=== MATERIAL FOR THIS EXERCISE ===

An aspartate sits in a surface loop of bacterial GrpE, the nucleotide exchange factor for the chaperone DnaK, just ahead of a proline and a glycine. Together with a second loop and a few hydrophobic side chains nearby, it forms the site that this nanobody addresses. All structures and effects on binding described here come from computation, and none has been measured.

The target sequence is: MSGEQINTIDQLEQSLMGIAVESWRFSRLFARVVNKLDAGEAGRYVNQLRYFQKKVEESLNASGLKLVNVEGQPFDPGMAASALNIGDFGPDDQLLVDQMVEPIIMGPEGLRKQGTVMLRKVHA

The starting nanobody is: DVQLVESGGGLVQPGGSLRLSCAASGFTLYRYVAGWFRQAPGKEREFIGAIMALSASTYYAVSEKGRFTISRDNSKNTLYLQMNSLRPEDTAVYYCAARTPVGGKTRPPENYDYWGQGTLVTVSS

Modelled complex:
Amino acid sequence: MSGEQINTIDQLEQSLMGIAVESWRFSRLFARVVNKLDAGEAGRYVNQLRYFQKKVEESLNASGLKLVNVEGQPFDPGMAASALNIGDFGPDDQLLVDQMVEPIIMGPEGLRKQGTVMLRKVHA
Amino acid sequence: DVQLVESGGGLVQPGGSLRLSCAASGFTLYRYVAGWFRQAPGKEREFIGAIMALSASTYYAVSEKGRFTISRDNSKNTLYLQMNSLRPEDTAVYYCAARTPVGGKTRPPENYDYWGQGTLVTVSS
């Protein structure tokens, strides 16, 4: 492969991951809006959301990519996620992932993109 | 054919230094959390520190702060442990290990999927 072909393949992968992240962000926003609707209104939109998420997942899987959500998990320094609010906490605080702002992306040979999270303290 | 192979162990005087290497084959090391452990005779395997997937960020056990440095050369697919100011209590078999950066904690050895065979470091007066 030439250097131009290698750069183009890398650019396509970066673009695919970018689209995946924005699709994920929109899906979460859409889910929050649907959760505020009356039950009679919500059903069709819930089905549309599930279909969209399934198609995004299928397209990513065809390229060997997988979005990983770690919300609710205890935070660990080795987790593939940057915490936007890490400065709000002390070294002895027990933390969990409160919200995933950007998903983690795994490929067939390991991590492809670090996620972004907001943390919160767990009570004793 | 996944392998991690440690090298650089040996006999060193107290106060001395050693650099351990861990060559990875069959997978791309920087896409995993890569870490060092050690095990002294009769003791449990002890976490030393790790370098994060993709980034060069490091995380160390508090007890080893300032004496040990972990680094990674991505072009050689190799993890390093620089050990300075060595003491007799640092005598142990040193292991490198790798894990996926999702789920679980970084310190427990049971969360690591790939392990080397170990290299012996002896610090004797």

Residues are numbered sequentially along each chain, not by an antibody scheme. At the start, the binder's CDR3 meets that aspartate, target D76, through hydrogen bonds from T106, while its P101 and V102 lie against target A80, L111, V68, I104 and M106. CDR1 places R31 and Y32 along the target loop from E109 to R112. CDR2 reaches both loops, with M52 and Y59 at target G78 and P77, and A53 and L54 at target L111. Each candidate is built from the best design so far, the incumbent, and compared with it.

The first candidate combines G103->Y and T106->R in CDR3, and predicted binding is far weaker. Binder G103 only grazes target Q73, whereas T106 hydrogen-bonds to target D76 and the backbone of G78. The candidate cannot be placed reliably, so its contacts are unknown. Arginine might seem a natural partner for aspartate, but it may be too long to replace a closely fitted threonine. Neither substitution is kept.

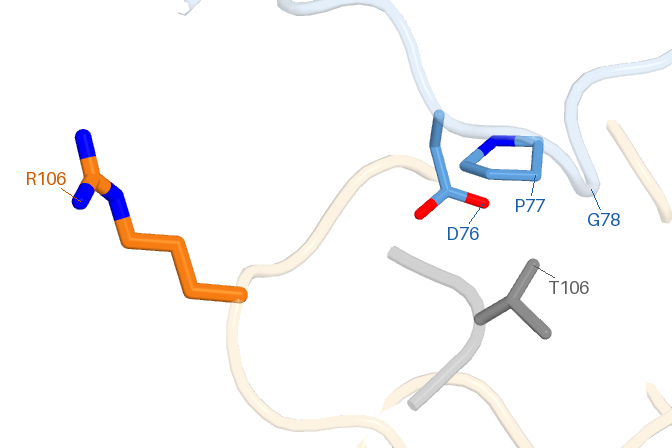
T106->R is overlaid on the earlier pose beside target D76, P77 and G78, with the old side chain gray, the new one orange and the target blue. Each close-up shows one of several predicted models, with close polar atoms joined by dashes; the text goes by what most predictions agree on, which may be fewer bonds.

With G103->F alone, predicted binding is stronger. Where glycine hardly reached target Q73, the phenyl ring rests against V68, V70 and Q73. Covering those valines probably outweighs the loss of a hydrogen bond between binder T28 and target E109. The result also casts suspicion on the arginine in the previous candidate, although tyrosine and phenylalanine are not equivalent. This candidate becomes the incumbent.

===

▶ [PROMPT]
Once the pictures are set aside, write out the entries verbatim.

▶ [ANSWER TO THE PROBLEM]
An aspartate sits in a surface loop of bacterial GrpE, the nucleotide exchange factor for the chaperone DnaK, just ahead of a proline and a glycine. Together with a second loop and a few hydrophobic side chains nearby, it forms the site that this nanobody addresses. All structures and effects on binding described here come from computation, and none has been measured.

The target sequence is: MSGEQINTIDQLEQSLMGIAVESWRFSRLFARVVNKLDAGEAGRYVNQLRYFQKKVEESLNASGLKLVNVEGQPFDPGMAASALNIGDFGPDDQLLVDQMVEPIIMGPEGLRKQGTVMLRKVHA

The starting nanobody is: DVQLVESGGGLVQPGGSLRLSCAASGFTLYRYVAGWFRQAPGKEREFIGAIMALSASTYYAVSEKGRFTISRDNSKNTLYLQMNSLRPEDTAVYYCAARTPVGGKTRPPENYDYWGQGTLVTVSS

Modelled complex:
Amino acid sequence: MSGEQINTIDQLEQSLMGIAVESWRFSRLFARVVNKLDAGEAGRYVNQLRYFQKKVEESLNASGLKLVNVEGQPFDPGMAASALNIGDFGPDDQLLVDQMVEPIIMGPEGLRKQGTVMLRKVHA
Amino acid sequence: DVQLVESGGGLVQPGGSLRLSCAASGFTLYRYVAGWFRQAPGKEREFIGAIMALSASTYYAVSEKGRFTISRDNSKNTLYLQMNSLRPEDTAVYYCAARTPVGGKTRPPENYDYWGQGTLVTVSS
């Protein structure tokens, strides 16, 4: 492969991951809006959301990519996620992932993109 | 054919230094959390520190702060442990290990999927 072909393949992968992240962000926003609707209104939109998420997942899987959500998990320094609010906490605080702002992306040979999270303290 | 192979162990005087290497084959090391452990005779395997997937960020056990440095050369697919100011209590078999950066904690050895065979470091007066 030439250097131009290698750069183009890398650019396509970066673009695919970018689209995946924005699709994920929109899906979460859409889910929050649907959760505020009356039950009679919500059903069709819930089905549309599930279909969209399934198609995004299928397209990513065809390229060997997988979005990983770690919300609710205890935070660990080795987790593939940057915490936007890490400065709000002390070294002895027990933390969990409160919200995933950007998903983690795994490929067939390991991590492809670090996620972004907001943390919160767990009570004793 | 996944392998991690440690090298650089040996006999060193107290106060001395050693650099351990861990060559990875069959997978791309920087896409995993890569870490060092050690095990002294009769003791449990002890976490030393790790370098994060993709980034060069490091995380160390508090007890080893300032004496040990972990680094990674991505072009050689190799993890390093620089050990300075060595003491007799640092005598142990040193292991490198790798894990996926999702789920679980970084310190427990049971969360690591790939392990080397170990290299012996002896610090004797």

Residues are numbered sequentially along each chain, not by an antibody scheme. At the start, the binder's CDR3 meets that aspartate, target D76, through hydrogen bonds from T106, while its P101 and V102 lie against target A80, L111, V68, I104 and M106. CDR1 places R31 and Y32 along the target loop from E109 to R112. CDR2 reaches both loops, with M52 and Y59 at target G78 and P77, and A53 and L54 at target L111. Each candidate is built from the best design so far, the incumbent, and compared with it.

The first candidate combines G103->Y and T106->R in CDR3, and predicted binding is far weaker. Binder G103 only grazes target Q73, whereas T106 hydrogen-bonds to target D76 and the backbone of G78. The candidate cannot be placed reliably, so its contacts are unknown. Arginine might seem a natural partner for aspartate, but it may be too long to replace a closely fitted threonine. Neither substitution is kept.

T106->R is overlaid on the earlier pose beside target D76, P77 and G78, with the old side chain gray, the new one orange and the target blue. Each close-up shows one of several predicted models, with close polar atoms joined by dashes; the text goes by what most predictions agree on, which may be fewer bonds.

With G103->F alone, predicted binding is stronger. Where glycine hardly reached target Q73, the phenyl ring rests against V68, V70 and Q73. Covering those valines probably outweighs the loss of a hydrogen bond between binder T28 and target E109. The result also casts suspicion on the arginine in the previous candidate, although tyrosine and phenylalanine are not equivalent. This candidate becomes the incumbent.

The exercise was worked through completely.